July CPI

Between January 2021 and January 2023 the Consumer Price Index for food increased from 271.3 to 319.7 (where the 1981-1982 average equals 100). That was a precipitous increase (see chart below) caused by a sustained surge in demand for Food-At-Home during the pandemic.

Even as Food-Away-From-Home options reopened in Spring 2021, demand for groceries remained well above pre-pandemic patterns. During the second half of 2022, FAH demand returned to levels better matched with processing/manufacturing capacity. For most of 2023 food prices have retreated from the (economic and political) precipice.

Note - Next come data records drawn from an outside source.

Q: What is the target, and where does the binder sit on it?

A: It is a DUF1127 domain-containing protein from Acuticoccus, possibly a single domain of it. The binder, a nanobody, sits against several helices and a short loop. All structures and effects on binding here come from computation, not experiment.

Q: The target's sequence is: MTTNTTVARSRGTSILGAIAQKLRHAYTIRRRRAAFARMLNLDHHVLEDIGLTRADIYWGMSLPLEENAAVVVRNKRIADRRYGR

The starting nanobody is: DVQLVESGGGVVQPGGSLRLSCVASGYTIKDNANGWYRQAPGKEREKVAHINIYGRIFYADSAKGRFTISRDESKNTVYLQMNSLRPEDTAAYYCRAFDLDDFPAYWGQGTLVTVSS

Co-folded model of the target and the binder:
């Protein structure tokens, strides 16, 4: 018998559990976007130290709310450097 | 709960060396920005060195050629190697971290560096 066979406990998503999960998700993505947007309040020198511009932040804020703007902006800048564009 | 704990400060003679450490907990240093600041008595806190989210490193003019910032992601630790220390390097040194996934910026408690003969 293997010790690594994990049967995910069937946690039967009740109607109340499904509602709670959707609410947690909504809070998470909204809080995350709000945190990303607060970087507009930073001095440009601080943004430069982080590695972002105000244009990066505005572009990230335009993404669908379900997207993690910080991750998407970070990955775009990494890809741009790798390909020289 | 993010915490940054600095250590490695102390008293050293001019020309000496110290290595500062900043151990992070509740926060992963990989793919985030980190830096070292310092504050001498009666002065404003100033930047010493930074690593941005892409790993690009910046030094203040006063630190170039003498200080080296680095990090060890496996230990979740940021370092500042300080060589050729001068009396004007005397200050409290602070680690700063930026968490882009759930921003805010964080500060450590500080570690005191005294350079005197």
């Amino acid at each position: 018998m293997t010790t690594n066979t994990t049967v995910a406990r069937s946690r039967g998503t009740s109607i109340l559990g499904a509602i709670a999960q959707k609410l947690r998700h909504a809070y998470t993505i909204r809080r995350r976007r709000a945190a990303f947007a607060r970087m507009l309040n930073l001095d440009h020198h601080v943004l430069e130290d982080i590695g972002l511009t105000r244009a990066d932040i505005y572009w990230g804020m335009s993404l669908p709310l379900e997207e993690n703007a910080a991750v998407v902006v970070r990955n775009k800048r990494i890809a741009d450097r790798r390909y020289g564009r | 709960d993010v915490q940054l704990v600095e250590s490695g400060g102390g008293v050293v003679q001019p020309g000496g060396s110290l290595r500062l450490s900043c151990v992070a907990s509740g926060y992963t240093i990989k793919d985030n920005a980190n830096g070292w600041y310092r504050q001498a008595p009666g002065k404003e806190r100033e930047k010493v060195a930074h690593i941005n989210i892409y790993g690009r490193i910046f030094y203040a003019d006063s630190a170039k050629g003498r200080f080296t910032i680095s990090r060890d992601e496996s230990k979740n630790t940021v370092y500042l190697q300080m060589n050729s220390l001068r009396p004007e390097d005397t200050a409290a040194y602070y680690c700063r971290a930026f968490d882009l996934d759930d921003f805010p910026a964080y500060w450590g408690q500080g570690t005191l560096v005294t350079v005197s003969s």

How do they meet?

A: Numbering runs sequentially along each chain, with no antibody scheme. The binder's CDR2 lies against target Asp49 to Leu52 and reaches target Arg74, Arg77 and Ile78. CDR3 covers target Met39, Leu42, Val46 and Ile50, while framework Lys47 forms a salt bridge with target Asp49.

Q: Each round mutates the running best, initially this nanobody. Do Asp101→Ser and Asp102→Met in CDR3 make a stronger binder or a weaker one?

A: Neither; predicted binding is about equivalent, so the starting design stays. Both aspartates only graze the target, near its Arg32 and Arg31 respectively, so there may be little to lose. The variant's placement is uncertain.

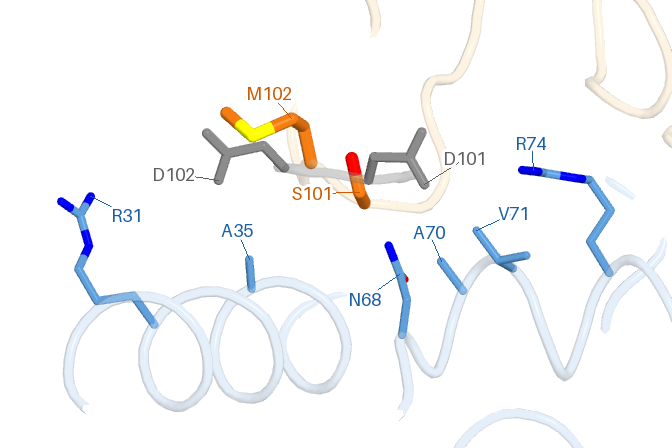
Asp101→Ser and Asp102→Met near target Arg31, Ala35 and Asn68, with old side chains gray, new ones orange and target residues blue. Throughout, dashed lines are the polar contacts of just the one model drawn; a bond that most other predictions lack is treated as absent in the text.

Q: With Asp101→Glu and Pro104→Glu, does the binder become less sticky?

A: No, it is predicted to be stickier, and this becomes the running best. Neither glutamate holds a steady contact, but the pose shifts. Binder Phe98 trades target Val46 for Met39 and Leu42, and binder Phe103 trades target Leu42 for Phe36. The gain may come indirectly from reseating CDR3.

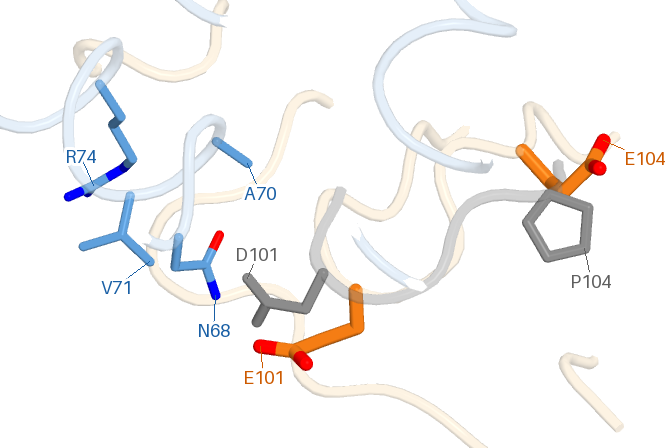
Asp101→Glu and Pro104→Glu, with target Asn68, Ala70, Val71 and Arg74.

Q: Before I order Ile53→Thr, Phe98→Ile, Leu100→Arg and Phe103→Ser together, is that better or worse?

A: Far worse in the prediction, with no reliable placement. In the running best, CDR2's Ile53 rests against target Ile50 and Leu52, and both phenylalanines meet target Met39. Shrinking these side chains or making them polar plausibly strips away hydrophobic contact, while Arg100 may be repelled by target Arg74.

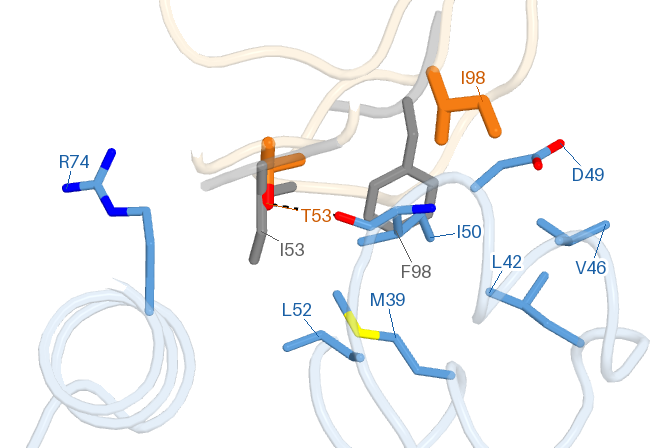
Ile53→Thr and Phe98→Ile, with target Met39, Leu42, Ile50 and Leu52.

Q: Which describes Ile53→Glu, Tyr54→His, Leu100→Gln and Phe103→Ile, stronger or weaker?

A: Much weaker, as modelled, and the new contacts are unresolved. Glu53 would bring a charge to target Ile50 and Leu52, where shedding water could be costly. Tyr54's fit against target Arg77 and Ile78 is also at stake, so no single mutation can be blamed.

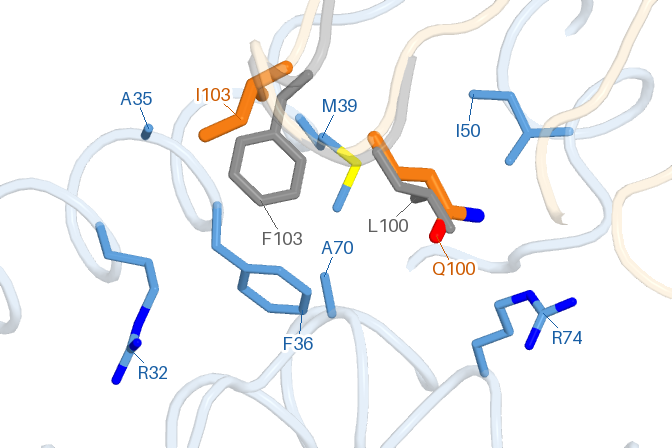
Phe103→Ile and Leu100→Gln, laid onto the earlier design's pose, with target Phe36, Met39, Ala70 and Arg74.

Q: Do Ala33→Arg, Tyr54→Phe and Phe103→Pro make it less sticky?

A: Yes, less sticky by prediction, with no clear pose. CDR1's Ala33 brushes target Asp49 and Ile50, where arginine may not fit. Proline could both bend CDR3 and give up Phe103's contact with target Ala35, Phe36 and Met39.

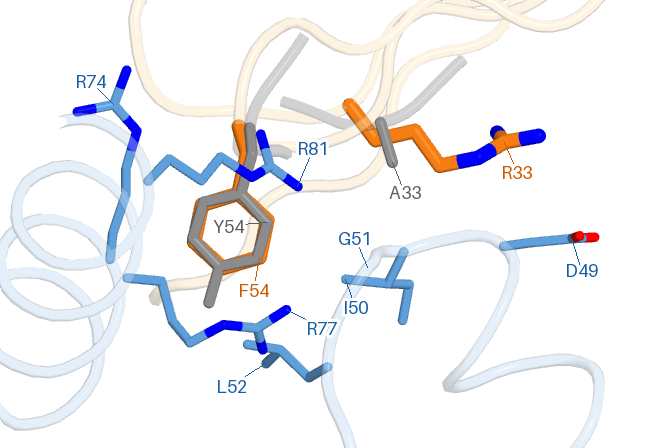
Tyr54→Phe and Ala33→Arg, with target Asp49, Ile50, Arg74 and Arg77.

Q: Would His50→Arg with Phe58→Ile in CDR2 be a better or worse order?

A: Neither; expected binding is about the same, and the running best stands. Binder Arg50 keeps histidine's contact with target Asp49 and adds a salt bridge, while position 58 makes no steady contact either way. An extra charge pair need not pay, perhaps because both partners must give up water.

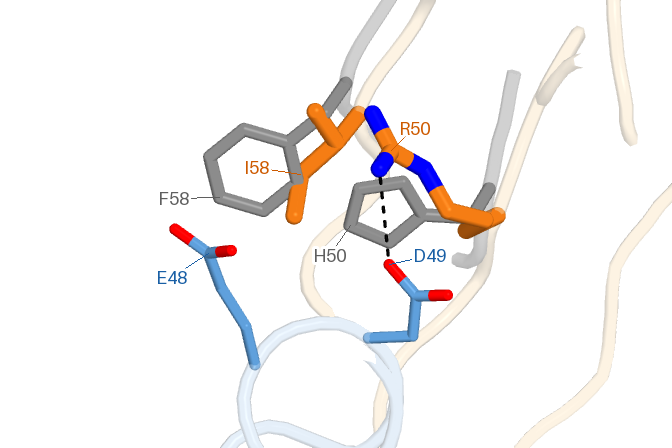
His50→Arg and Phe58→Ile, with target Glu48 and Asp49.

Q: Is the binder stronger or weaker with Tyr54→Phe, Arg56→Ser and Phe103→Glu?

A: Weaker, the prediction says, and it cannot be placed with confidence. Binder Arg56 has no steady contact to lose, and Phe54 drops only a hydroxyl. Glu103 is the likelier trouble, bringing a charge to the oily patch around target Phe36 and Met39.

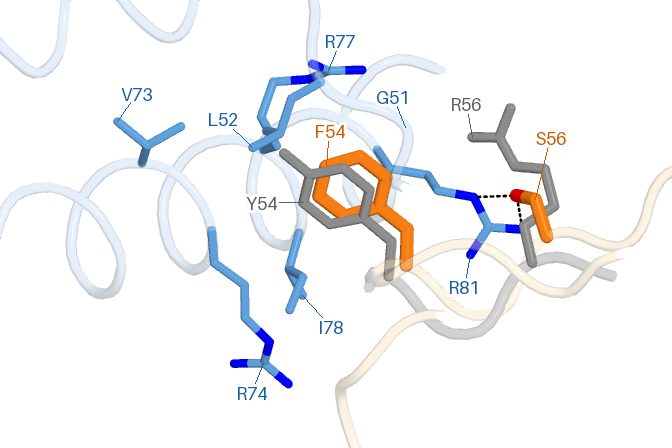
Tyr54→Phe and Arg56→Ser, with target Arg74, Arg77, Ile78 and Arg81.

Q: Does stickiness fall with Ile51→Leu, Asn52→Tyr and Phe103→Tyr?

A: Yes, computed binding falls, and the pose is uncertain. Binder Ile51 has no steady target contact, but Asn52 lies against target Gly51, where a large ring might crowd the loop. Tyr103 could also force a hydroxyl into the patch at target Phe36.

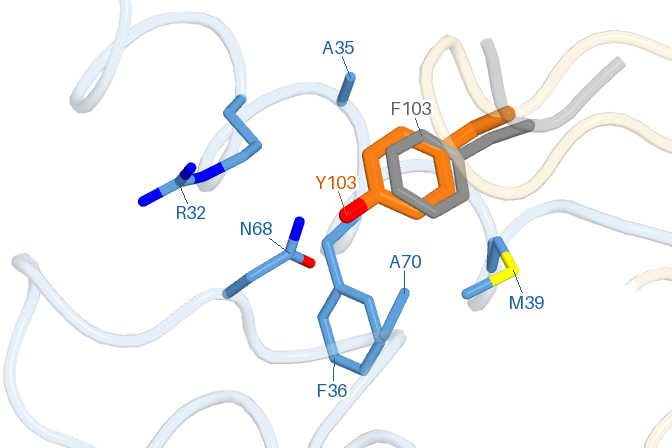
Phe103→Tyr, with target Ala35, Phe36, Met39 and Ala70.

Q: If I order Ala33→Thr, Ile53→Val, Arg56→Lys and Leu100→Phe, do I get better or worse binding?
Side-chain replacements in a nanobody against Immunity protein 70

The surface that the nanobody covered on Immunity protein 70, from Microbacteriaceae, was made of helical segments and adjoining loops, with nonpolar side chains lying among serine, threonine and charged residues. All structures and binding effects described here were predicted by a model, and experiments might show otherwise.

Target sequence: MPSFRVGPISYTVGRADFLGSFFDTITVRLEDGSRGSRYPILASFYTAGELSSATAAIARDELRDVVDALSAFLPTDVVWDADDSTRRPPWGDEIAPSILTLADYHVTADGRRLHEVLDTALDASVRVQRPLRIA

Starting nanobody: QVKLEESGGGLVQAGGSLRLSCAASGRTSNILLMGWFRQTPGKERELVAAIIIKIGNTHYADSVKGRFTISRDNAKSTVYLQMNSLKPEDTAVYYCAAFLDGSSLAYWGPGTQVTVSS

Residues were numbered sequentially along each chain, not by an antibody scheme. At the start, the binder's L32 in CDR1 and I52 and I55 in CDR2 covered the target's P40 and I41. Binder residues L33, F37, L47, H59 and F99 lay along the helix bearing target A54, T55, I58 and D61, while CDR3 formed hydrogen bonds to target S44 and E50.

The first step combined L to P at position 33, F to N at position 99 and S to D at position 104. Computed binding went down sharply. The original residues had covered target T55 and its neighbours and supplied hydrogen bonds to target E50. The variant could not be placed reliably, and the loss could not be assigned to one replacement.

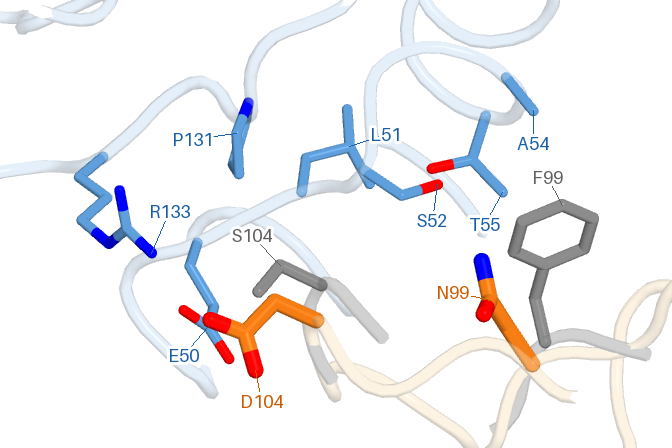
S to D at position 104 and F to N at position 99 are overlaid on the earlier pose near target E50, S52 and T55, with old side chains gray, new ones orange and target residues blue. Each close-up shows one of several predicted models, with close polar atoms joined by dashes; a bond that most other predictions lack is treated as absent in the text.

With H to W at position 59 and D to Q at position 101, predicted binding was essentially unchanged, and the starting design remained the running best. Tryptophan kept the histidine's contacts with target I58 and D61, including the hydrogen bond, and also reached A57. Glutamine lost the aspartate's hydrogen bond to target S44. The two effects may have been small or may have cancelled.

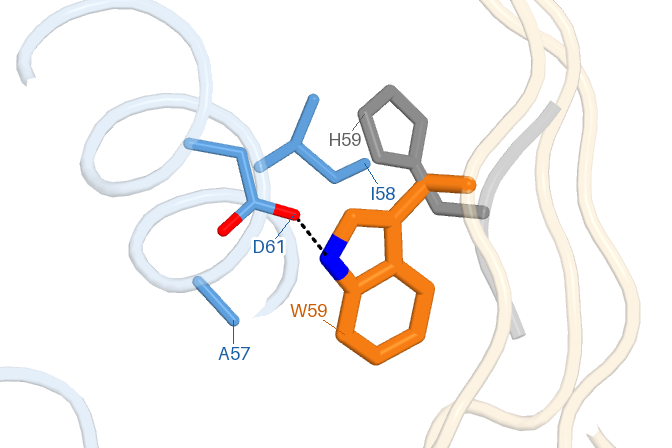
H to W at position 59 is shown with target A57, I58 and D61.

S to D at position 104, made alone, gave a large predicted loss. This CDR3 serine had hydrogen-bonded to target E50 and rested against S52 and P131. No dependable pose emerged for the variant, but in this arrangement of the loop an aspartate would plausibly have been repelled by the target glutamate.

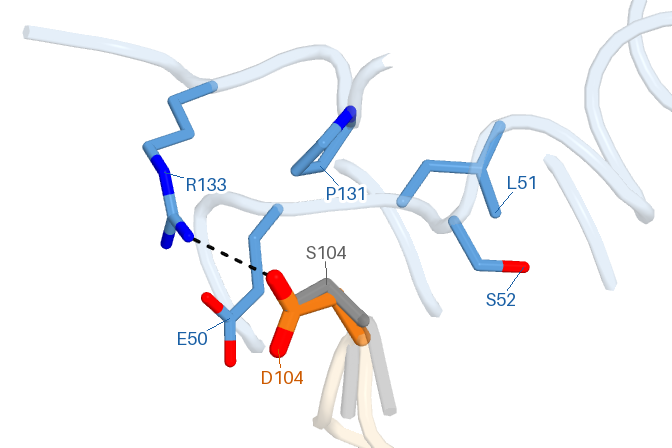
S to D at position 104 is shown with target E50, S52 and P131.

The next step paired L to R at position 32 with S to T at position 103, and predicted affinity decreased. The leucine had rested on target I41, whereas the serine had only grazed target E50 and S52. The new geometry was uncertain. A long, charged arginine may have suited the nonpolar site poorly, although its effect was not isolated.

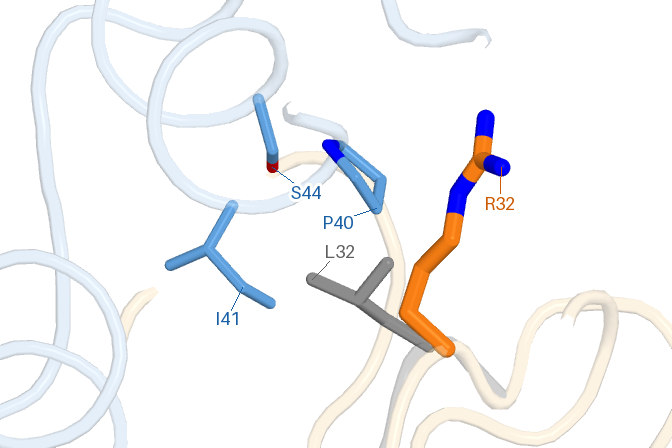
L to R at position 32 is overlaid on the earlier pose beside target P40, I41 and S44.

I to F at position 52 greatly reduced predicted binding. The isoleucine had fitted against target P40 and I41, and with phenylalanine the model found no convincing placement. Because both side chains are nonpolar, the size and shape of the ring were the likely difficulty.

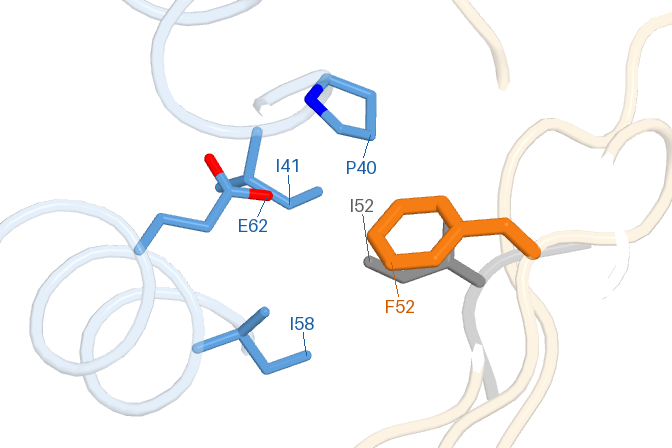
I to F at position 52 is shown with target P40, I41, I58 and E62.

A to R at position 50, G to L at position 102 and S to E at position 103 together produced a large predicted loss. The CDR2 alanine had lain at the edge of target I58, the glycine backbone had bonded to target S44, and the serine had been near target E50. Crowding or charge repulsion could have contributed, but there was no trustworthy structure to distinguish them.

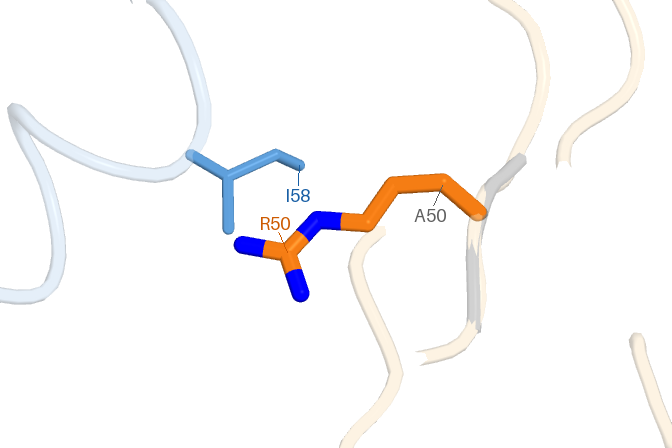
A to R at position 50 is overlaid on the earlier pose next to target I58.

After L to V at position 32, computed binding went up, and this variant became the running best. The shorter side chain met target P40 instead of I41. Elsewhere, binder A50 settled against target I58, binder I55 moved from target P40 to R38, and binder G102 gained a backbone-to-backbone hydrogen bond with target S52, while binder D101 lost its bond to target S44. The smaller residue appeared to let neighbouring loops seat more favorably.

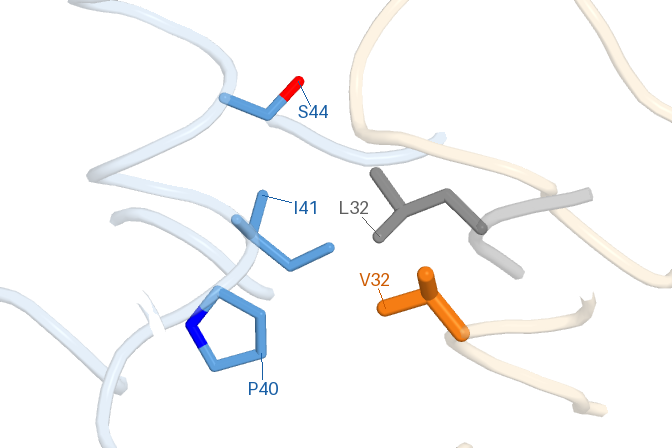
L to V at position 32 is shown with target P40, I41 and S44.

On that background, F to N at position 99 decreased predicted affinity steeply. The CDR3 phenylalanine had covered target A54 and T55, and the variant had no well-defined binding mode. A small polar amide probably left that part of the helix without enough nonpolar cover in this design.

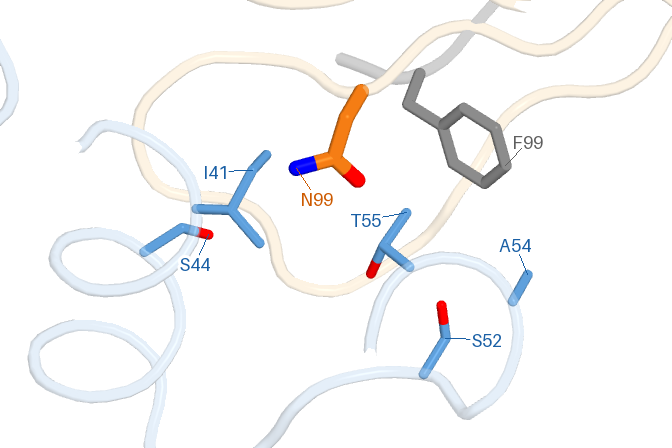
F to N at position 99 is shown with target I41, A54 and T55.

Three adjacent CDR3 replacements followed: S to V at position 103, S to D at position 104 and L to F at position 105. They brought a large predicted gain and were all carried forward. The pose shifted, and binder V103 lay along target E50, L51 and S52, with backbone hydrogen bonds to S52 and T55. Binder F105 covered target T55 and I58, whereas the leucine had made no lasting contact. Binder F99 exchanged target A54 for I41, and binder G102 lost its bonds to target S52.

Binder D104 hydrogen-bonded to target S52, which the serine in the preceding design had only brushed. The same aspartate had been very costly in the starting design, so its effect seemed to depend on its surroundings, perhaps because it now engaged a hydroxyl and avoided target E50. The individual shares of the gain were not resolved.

This morning the Bureau of Labor Statistics reported a July CPI for Food-At-Home of 322.1. According to the BLS survey:

The food at home index increased 0.3 percent over the month, after being unchanged in June. Four of the six major grocery store food group indexes increased over the month. The index for meats, poultry, fish, and eggs rose 0.5 percent in July as the index for beef increased 2.4 percent. The fruits and vegetables index increased 0.4 percent over the month and the other food at home index rose 0.2 percent. The index for dairy and related products increased 0.5 percent in July after decreasing in each of the previous 4 months. The nonalcoholic beverages index and the cereals and bakery products index were both unchanged in July.

Food (and energy) can be volatile. Weather and other natural phenomena can complicate supply. The cost-structure of food is highly responsive to wages, fuel costs, and related freight costs. But given this potential volatility and actual constraints on supply, 2023 US food prices have — so far — been remarkably stable.